(TASK STATEMENT) The answer should be each line from the entries below that has the word "earlier" in it.

Records drawn from a dataset:
***

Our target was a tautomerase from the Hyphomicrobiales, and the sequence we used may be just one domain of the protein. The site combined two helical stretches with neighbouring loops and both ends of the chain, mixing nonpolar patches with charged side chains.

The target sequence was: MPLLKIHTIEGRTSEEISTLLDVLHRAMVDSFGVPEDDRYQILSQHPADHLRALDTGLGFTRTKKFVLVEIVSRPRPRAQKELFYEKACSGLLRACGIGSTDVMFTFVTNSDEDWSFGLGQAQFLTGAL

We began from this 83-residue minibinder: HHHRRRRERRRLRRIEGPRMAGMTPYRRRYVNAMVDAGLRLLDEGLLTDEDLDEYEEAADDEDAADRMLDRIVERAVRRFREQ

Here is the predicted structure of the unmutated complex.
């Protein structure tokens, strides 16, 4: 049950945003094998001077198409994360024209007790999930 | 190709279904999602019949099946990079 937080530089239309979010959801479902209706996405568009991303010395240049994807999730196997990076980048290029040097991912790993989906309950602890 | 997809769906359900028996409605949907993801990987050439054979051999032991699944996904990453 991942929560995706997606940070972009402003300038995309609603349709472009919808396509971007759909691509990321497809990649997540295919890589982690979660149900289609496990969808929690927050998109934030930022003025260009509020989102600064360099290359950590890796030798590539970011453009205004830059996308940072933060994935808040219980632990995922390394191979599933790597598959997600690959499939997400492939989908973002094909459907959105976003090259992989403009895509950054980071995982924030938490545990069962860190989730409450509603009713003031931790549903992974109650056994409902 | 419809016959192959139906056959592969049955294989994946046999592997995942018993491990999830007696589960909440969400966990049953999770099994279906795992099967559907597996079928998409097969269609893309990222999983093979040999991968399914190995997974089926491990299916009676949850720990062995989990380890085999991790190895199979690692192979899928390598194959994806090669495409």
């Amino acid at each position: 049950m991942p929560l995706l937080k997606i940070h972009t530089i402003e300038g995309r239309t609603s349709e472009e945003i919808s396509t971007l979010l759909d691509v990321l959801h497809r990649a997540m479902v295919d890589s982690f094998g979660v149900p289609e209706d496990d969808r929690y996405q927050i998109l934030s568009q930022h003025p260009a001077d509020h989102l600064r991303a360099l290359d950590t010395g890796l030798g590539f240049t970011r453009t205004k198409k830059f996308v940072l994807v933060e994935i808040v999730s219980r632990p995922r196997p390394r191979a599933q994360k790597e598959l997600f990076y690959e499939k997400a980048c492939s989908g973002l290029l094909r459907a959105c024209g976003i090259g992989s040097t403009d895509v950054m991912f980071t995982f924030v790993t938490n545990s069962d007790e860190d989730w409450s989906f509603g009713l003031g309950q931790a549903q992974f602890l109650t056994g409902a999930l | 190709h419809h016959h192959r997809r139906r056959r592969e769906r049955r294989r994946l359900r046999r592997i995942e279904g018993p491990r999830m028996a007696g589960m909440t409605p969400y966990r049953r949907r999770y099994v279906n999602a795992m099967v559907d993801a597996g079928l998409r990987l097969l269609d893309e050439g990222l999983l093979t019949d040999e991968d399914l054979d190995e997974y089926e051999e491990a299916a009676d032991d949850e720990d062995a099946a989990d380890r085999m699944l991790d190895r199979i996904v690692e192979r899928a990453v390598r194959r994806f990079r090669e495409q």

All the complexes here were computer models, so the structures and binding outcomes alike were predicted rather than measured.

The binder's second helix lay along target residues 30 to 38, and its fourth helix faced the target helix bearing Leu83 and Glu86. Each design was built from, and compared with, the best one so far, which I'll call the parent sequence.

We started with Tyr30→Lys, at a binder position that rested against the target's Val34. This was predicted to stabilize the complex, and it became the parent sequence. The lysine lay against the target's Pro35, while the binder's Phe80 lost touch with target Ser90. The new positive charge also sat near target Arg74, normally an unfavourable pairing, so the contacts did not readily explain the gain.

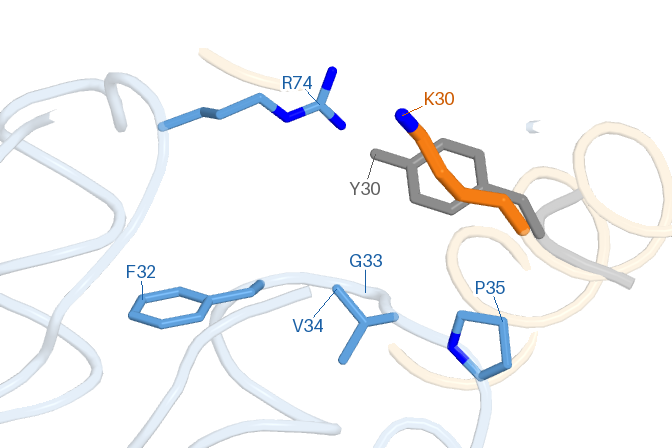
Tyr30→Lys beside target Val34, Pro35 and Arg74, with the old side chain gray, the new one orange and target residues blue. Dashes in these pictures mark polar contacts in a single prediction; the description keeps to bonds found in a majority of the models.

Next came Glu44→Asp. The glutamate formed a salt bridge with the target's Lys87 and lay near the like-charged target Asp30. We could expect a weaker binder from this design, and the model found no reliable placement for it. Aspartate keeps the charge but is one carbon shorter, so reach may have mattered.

***

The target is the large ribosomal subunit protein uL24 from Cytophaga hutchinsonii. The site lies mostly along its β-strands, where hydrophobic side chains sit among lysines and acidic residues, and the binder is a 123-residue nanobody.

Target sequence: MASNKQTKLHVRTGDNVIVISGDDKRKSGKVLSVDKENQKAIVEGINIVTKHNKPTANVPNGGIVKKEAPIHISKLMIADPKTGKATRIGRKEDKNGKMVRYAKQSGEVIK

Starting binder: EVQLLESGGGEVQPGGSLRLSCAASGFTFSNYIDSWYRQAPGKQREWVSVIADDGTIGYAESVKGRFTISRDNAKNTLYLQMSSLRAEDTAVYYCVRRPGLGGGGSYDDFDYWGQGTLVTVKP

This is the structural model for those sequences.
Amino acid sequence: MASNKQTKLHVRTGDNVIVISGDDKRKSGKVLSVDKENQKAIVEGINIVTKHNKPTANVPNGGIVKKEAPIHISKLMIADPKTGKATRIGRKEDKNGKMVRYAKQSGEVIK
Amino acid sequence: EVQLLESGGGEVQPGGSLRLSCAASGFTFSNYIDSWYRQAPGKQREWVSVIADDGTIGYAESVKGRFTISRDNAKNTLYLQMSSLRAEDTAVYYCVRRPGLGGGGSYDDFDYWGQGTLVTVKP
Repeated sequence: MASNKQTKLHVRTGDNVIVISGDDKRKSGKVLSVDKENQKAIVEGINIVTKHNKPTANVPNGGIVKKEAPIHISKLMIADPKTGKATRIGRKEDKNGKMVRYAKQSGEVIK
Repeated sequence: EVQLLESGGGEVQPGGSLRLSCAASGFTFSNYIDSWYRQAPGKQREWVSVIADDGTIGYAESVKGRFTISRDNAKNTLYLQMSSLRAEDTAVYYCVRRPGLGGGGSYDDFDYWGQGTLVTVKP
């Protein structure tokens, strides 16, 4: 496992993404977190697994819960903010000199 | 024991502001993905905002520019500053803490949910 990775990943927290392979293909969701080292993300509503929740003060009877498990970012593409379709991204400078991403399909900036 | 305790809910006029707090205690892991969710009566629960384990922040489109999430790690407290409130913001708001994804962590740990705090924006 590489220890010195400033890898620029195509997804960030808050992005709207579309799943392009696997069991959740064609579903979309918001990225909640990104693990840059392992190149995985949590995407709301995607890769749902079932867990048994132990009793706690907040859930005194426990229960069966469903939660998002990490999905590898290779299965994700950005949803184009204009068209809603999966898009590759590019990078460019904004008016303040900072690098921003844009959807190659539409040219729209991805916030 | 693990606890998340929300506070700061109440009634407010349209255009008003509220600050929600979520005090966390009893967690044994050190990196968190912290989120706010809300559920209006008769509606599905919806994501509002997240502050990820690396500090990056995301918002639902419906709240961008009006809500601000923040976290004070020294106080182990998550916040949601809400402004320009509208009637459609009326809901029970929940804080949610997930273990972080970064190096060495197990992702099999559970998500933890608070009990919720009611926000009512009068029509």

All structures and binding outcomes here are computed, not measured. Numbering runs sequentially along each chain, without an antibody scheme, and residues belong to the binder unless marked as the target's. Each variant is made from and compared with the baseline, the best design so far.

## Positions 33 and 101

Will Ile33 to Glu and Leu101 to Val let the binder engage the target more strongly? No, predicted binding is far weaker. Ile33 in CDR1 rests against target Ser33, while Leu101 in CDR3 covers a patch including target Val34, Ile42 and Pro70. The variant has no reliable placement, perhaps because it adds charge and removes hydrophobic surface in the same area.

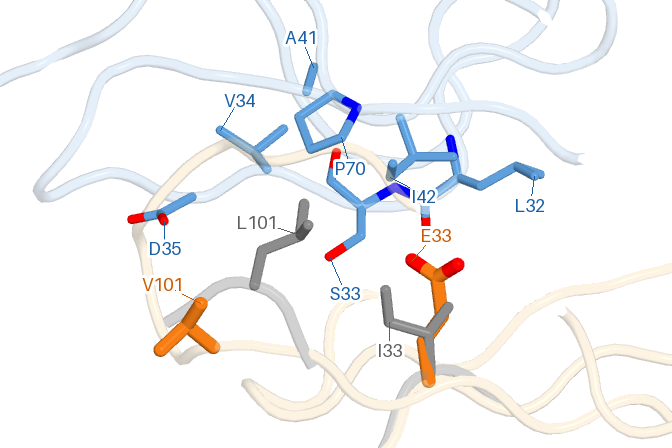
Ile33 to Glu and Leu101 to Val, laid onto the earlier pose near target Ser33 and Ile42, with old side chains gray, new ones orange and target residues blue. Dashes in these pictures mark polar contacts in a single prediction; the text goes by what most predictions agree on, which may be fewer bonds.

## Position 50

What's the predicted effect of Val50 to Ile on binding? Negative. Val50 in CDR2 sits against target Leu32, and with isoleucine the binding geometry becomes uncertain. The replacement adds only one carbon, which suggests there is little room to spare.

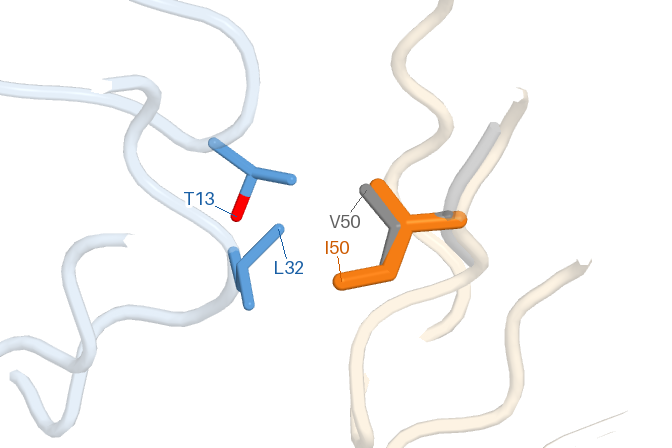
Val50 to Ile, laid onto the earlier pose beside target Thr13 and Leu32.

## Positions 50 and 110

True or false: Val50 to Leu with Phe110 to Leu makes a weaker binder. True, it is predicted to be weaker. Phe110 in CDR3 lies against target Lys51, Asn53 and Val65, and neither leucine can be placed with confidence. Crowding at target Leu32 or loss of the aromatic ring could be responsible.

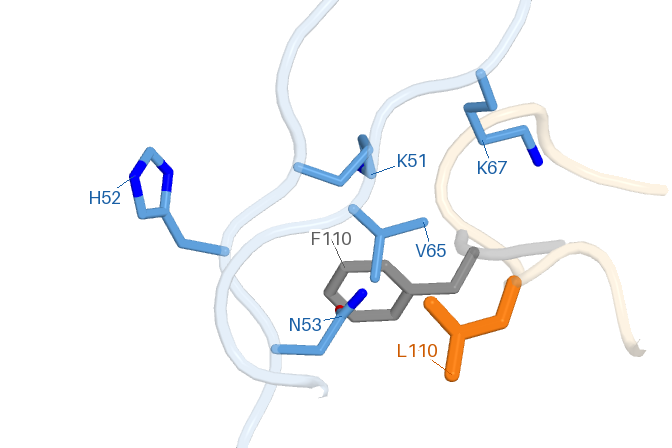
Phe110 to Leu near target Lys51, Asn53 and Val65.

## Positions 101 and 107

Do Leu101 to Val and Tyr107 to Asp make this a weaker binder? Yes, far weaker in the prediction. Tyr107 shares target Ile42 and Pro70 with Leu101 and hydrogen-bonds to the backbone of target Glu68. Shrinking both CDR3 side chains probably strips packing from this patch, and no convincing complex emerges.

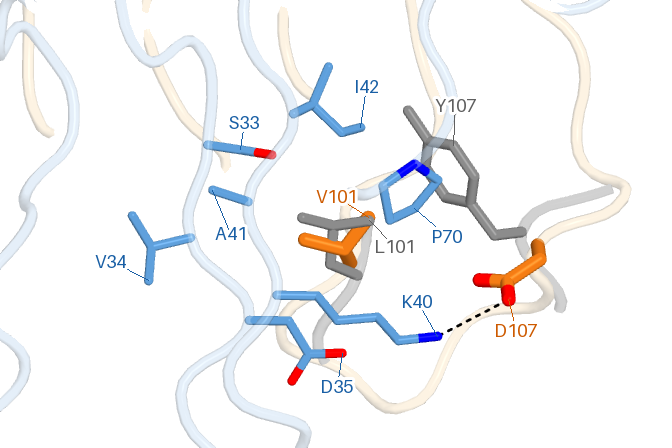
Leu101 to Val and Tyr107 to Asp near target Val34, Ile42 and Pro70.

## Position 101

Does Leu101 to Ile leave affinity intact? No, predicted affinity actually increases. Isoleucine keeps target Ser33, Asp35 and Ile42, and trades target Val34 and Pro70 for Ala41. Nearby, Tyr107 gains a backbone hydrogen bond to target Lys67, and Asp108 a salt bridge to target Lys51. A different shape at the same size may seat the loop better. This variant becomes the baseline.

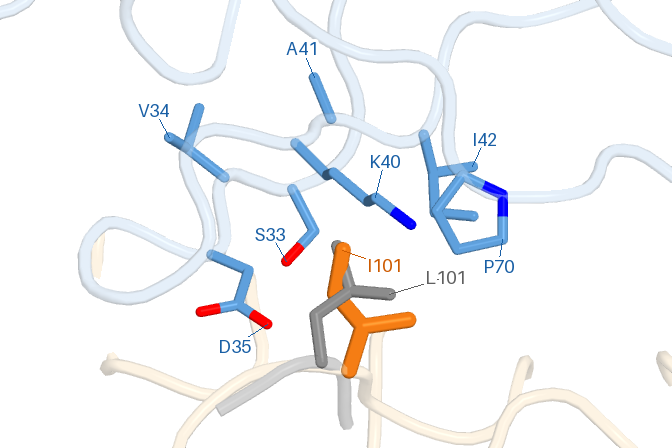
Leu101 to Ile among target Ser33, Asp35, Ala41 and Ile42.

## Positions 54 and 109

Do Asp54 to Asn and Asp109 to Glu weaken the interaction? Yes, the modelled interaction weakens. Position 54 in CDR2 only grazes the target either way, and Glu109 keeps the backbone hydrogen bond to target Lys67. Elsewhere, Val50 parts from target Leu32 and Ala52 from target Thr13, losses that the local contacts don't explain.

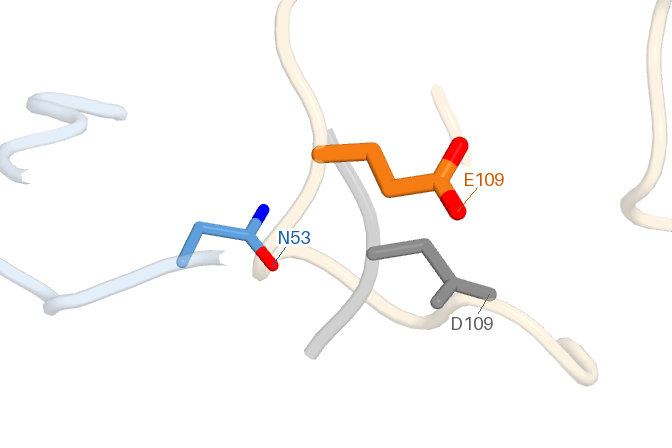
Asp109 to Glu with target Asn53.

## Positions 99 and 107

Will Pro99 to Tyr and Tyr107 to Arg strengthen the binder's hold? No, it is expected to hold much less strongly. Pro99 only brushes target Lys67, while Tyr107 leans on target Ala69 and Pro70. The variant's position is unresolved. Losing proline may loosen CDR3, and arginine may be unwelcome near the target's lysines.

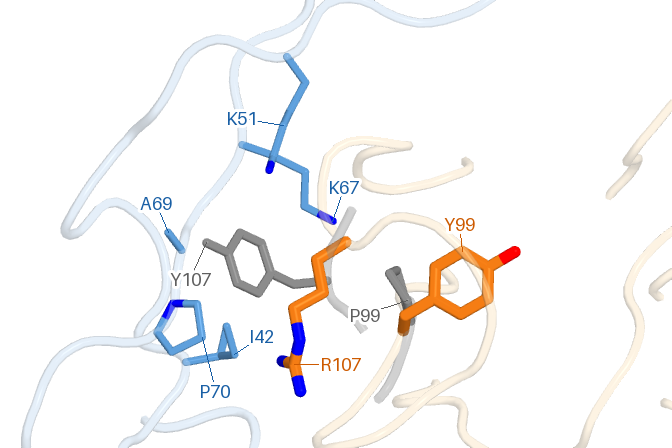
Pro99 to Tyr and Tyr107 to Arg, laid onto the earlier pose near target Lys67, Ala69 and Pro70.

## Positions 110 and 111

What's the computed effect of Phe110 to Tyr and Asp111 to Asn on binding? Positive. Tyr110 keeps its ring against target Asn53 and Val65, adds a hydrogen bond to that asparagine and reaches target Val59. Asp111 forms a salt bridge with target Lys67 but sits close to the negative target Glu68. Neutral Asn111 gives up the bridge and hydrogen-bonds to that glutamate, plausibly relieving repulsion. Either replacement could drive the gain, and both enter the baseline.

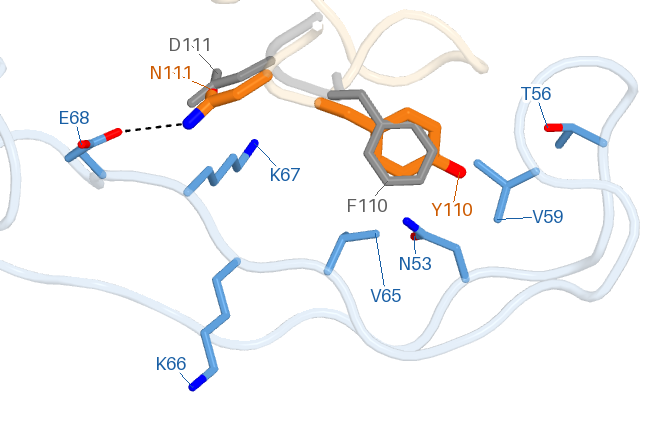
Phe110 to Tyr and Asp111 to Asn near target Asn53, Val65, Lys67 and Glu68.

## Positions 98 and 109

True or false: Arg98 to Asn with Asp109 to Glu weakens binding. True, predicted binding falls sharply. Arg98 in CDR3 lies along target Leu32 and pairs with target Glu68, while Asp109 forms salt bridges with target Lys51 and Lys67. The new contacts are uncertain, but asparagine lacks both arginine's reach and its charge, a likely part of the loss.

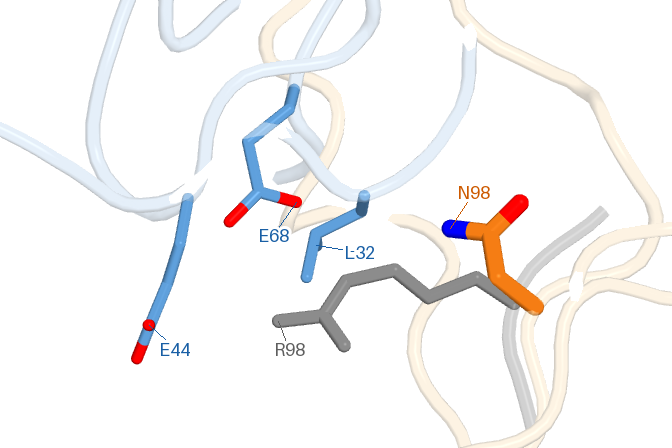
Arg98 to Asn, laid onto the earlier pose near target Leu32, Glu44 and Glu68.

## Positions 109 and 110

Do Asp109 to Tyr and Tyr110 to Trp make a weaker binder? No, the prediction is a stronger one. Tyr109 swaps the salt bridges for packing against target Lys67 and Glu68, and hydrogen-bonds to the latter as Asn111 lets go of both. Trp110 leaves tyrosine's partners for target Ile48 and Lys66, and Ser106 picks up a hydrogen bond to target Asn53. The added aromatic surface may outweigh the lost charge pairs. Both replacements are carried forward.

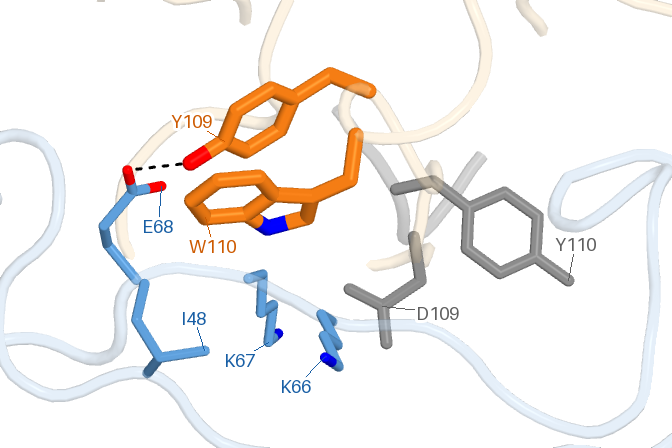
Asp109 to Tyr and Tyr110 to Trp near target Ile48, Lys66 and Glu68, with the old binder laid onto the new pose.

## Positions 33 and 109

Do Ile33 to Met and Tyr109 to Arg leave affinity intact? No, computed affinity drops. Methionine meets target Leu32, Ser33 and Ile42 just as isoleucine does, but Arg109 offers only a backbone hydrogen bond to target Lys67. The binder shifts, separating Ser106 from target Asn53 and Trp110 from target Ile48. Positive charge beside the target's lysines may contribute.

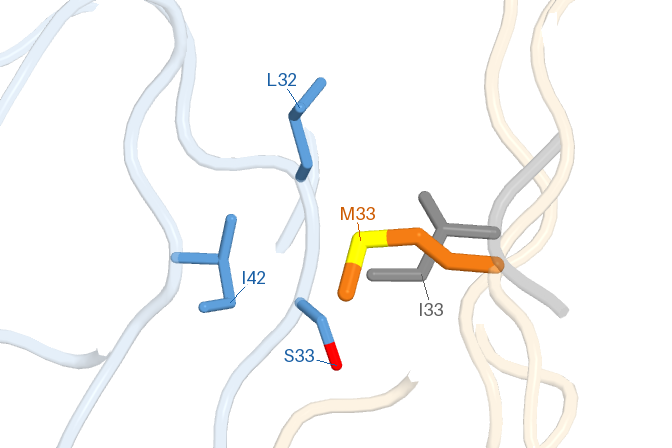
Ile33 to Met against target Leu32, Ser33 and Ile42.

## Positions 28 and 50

***

(YOUR RESPONSE)
Ile33 to Glu and Leu101 to Val, laid onto the earlier pose near target Ser33 and Ile42, with old side chains gray, new ones orange and target residues blue. Dashes in these pictures mark polar contacts in a single prediction; the text goes by what most predictions agree on, which may be fewer bonds.
Val50 to Ile, laid onto the earlier pose beside target Thr13 and Leu32.
Pro99 to Tyr and Tyr107 to Arg, laid onto the earlier pose near target Lys67, Ala69 and Pro70.
Arg98 to Asn, laid onto the earlier pose near target Leu32, Glu44 and Glu68.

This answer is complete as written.